Knockemstiff, also known as "Glenn Shade" or "Shady Glenn", is an unincorporated area located in northeastern Huntington Township, Ross County, Ohio, United States, to the southwest of Chillicothe.

==History==
A number of stories exist to explain the community's unusual name. One claims that a tremendous brawl broke out when the community was in its infancy. More humorous is the tale of a woman who confronted her preacher during a Sunday morning worship service, informing the clergyman that her husband was cheating on her. She wanted the preacher's advice, and his response was straightforward: "Knock 'em stiff". A variant of the story is that a preacher came across two women fighting over a man, and advised the women that the man was not likely to be worth their trouble and that someone should "knock him stiff". Another explanation is that it was named from one of the many slang terms used for moonshine.

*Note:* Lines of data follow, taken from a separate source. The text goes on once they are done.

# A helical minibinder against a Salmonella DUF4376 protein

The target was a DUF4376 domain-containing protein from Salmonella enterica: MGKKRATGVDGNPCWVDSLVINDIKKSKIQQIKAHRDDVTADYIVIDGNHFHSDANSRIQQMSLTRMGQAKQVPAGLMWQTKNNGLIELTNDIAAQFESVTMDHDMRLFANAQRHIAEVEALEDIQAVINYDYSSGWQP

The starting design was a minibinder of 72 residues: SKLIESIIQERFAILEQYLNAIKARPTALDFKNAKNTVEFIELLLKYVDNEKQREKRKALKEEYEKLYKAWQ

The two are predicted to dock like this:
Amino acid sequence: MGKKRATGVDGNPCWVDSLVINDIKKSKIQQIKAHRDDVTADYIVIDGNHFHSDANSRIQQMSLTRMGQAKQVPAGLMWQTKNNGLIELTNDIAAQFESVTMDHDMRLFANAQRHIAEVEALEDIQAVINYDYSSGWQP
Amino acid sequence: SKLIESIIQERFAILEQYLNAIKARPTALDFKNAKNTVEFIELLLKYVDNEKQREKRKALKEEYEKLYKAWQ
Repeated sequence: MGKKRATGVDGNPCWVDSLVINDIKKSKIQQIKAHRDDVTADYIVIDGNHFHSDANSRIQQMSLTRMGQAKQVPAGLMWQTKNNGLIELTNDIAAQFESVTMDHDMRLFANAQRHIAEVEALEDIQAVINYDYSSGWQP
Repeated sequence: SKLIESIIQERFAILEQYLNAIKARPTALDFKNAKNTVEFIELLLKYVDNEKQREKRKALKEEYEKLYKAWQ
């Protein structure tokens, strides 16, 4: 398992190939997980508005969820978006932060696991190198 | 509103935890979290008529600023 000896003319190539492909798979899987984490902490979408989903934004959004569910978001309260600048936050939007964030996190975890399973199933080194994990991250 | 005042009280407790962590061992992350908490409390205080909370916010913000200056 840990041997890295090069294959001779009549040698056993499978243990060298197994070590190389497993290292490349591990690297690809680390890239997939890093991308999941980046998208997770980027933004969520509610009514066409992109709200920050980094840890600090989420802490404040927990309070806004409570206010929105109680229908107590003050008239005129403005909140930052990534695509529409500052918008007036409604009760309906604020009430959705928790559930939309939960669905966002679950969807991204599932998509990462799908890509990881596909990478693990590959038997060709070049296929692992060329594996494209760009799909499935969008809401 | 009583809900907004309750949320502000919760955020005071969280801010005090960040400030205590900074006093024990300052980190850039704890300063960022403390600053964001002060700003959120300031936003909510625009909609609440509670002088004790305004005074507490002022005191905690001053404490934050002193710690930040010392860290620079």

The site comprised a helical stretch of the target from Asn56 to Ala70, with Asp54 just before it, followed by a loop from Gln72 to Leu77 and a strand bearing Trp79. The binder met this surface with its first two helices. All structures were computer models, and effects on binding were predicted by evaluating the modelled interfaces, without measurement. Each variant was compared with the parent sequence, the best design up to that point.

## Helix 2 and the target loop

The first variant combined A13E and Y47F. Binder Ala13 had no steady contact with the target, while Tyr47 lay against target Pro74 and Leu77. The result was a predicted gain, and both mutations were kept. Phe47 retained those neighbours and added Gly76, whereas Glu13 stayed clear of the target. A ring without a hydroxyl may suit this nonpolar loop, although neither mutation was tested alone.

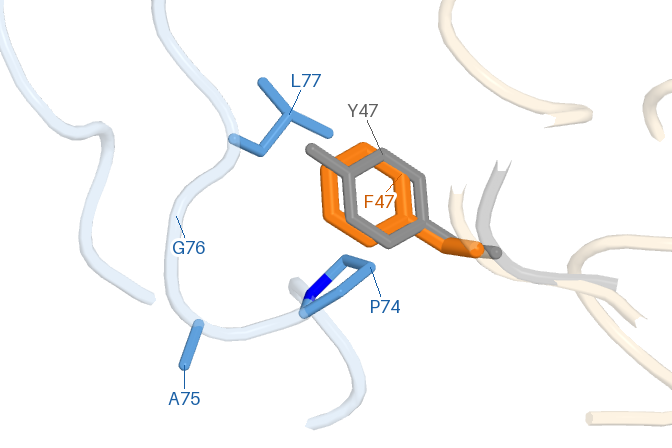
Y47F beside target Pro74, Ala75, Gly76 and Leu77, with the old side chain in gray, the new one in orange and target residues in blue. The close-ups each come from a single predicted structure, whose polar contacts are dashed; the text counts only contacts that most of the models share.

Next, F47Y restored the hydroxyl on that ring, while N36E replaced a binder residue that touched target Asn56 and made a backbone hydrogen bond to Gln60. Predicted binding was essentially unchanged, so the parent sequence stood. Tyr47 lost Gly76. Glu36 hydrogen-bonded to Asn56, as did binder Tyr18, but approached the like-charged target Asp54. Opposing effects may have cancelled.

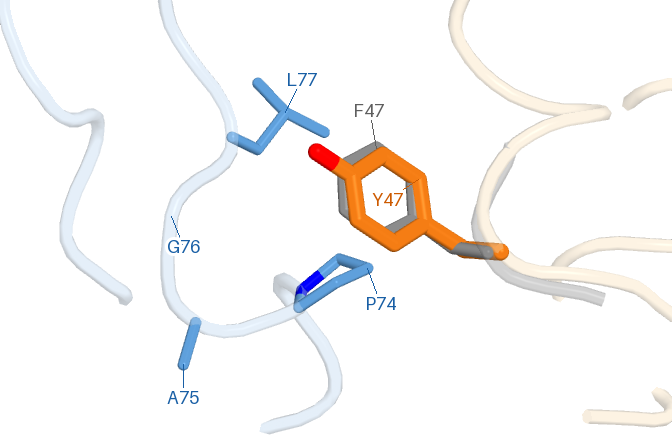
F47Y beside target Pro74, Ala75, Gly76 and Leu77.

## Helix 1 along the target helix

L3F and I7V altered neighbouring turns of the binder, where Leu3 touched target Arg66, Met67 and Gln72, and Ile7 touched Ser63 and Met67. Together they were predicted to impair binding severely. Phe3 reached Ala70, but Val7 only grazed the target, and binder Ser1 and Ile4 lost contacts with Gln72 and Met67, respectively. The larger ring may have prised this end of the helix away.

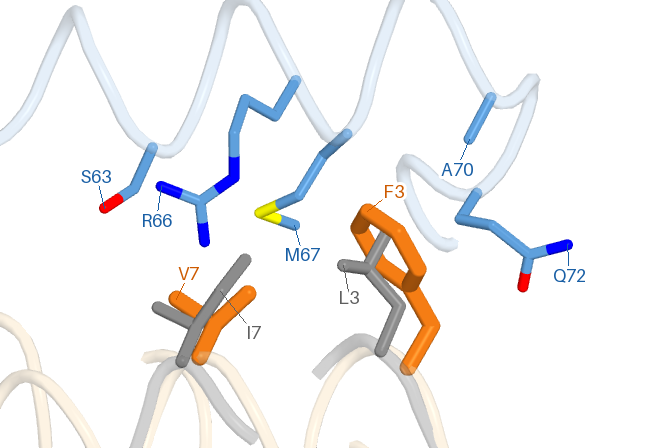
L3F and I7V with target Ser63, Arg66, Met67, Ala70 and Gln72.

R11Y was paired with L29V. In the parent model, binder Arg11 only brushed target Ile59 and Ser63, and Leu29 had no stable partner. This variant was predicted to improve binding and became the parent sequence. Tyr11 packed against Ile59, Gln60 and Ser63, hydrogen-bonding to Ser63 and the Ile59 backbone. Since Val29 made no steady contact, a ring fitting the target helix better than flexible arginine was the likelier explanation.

Local residents say that moonshining was formerly common in the area surrounding the community, which had a reputation for rowdiness.

==Geography==
Knockemstiff sits at an elevation of 692 ft. The Geographic Names Information System gives Knockemstiff's coordinates as 39°16′04″ N, 83°07′09″ W, placing the original hamlet at the junction of Black Run Road (County Road 156) and Shady Glen Road. A number of more recent rural residences now occupy the same area.

==In popular culture==
The community's name is also the title of a collection of short stories written by Ross County native Donald Ray Pollock.

Part of the movie The Devil All the Time, based on Pollock's book of the same name, is set in Knockemstiff.